_REQUIRED WORK_
A word-for-word copy is needed of the line containing "The calculation disfavors" and every line after it through the end of the records below, leaving out all pictures.

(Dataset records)
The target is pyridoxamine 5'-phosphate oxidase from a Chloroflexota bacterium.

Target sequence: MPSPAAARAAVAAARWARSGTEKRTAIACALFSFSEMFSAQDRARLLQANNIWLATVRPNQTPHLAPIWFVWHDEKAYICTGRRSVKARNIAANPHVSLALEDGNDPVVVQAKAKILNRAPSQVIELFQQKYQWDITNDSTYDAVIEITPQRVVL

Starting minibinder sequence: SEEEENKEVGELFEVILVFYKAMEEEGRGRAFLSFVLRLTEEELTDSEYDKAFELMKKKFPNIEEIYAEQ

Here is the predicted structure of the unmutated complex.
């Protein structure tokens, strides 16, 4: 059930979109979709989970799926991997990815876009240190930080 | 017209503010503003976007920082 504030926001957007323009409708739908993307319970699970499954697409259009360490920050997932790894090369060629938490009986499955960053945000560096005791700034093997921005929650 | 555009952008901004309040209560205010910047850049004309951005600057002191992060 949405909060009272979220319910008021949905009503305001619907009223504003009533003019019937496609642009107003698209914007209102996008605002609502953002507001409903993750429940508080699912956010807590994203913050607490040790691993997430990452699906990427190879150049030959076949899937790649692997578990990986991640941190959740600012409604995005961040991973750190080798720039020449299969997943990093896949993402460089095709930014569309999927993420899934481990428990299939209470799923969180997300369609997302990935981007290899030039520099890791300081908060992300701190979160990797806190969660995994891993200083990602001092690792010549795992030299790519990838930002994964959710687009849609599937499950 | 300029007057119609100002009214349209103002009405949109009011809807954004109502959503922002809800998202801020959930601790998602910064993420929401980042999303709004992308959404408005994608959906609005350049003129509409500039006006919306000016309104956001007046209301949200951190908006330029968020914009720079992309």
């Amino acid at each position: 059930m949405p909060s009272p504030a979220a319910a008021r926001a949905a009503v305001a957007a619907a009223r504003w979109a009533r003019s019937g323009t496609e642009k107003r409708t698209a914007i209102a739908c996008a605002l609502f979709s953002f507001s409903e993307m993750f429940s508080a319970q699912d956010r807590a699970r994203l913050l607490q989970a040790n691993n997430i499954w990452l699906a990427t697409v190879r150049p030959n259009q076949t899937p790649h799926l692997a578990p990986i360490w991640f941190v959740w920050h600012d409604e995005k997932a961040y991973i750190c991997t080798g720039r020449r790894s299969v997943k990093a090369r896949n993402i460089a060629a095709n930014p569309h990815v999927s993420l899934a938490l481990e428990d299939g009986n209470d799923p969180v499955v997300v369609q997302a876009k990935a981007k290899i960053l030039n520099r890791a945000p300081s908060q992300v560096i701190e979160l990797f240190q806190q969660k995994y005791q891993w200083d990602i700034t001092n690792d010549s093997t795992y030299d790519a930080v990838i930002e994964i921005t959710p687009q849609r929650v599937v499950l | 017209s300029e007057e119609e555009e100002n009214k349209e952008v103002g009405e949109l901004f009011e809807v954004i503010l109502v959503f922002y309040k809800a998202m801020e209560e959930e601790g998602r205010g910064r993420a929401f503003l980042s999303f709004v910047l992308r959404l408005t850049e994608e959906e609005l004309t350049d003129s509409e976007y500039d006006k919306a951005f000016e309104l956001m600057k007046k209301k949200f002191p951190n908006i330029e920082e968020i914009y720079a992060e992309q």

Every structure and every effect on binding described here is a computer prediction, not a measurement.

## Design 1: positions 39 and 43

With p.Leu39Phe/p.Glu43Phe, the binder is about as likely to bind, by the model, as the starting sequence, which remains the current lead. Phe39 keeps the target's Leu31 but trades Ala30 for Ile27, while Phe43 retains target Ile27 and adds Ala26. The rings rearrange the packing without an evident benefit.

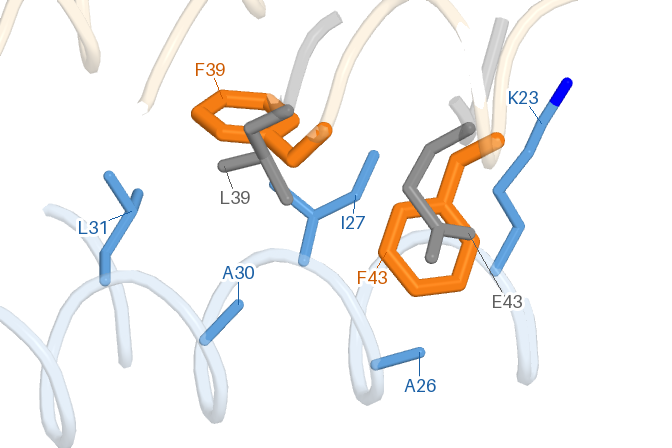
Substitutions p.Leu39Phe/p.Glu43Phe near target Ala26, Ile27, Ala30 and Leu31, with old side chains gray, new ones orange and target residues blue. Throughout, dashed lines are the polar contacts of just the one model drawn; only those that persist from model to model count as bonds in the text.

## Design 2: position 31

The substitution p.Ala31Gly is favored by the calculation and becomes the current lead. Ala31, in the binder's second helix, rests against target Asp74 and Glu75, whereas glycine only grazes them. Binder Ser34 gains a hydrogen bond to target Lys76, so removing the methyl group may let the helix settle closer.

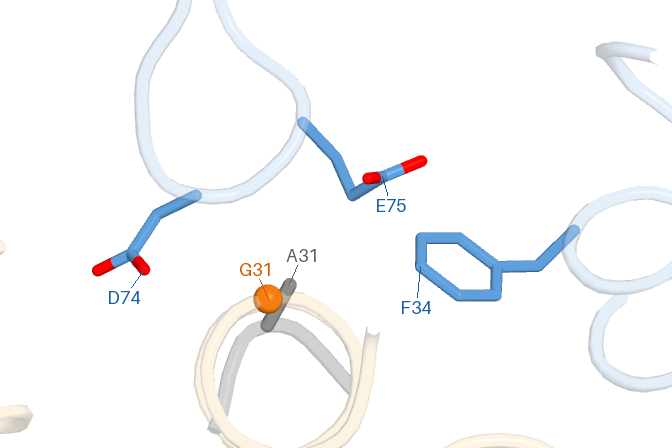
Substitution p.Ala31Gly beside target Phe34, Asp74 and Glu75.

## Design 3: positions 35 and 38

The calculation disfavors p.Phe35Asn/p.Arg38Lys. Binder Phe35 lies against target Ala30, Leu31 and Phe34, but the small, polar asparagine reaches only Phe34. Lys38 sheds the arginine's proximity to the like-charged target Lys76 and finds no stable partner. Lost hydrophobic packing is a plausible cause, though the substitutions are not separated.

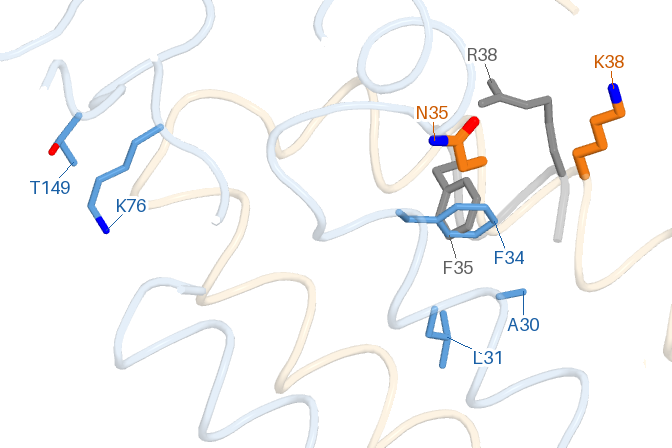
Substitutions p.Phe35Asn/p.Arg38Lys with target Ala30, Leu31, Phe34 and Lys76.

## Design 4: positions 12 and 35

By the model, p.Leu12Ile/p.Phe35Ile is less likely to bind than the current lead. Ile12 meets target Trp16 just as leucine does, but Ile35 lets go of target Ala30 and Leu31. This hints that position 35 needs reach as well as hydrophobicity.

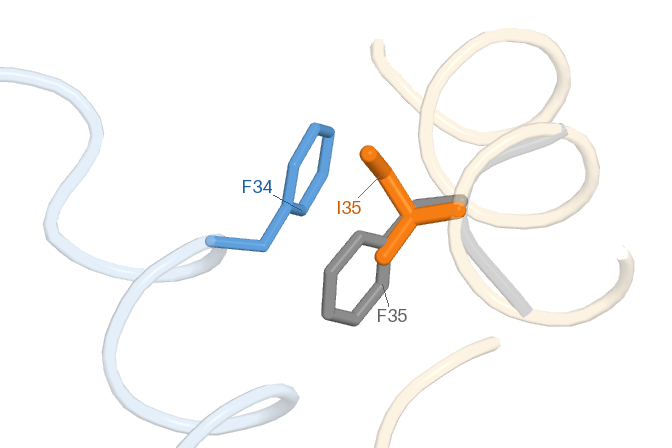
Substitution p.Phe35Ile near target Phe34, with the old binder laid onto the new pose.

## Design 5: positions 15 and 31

_EXERCISE RESPONSE_
The calculation disfavors p.Phe35Asn/p.Arg38Lys. Binder Phe35 lies against target Ala30, Leu31 and Phe34, but the small, polar asparagine reaches only Phe34. Lys38 sheds the arginine's proximity to the like-charged target Lys76 and finds no stable partner. Lost hydrophobic packing is a plausible cause, though the substitutions are not separated.

Substitutions p.Phe35Asn/p.Arg38Lys with target Ala30, Leu31, Phe34 and Lys76.

## Design 4: positions 12 and 35

By the model, p.Leu12Ile/p.Phe35Ile is less likely to bind than the current lead. Ile12 meets target Trp16 just as leucine does, but Ile35 lets go of target Ala30 and Leu31. This hints that position 35 needs reach as well as hydrophobicity.

Substitution p.Phe35Ile near target Phe34, with the old binder laid onto the new pose.

## Design 5: positions 15 and 31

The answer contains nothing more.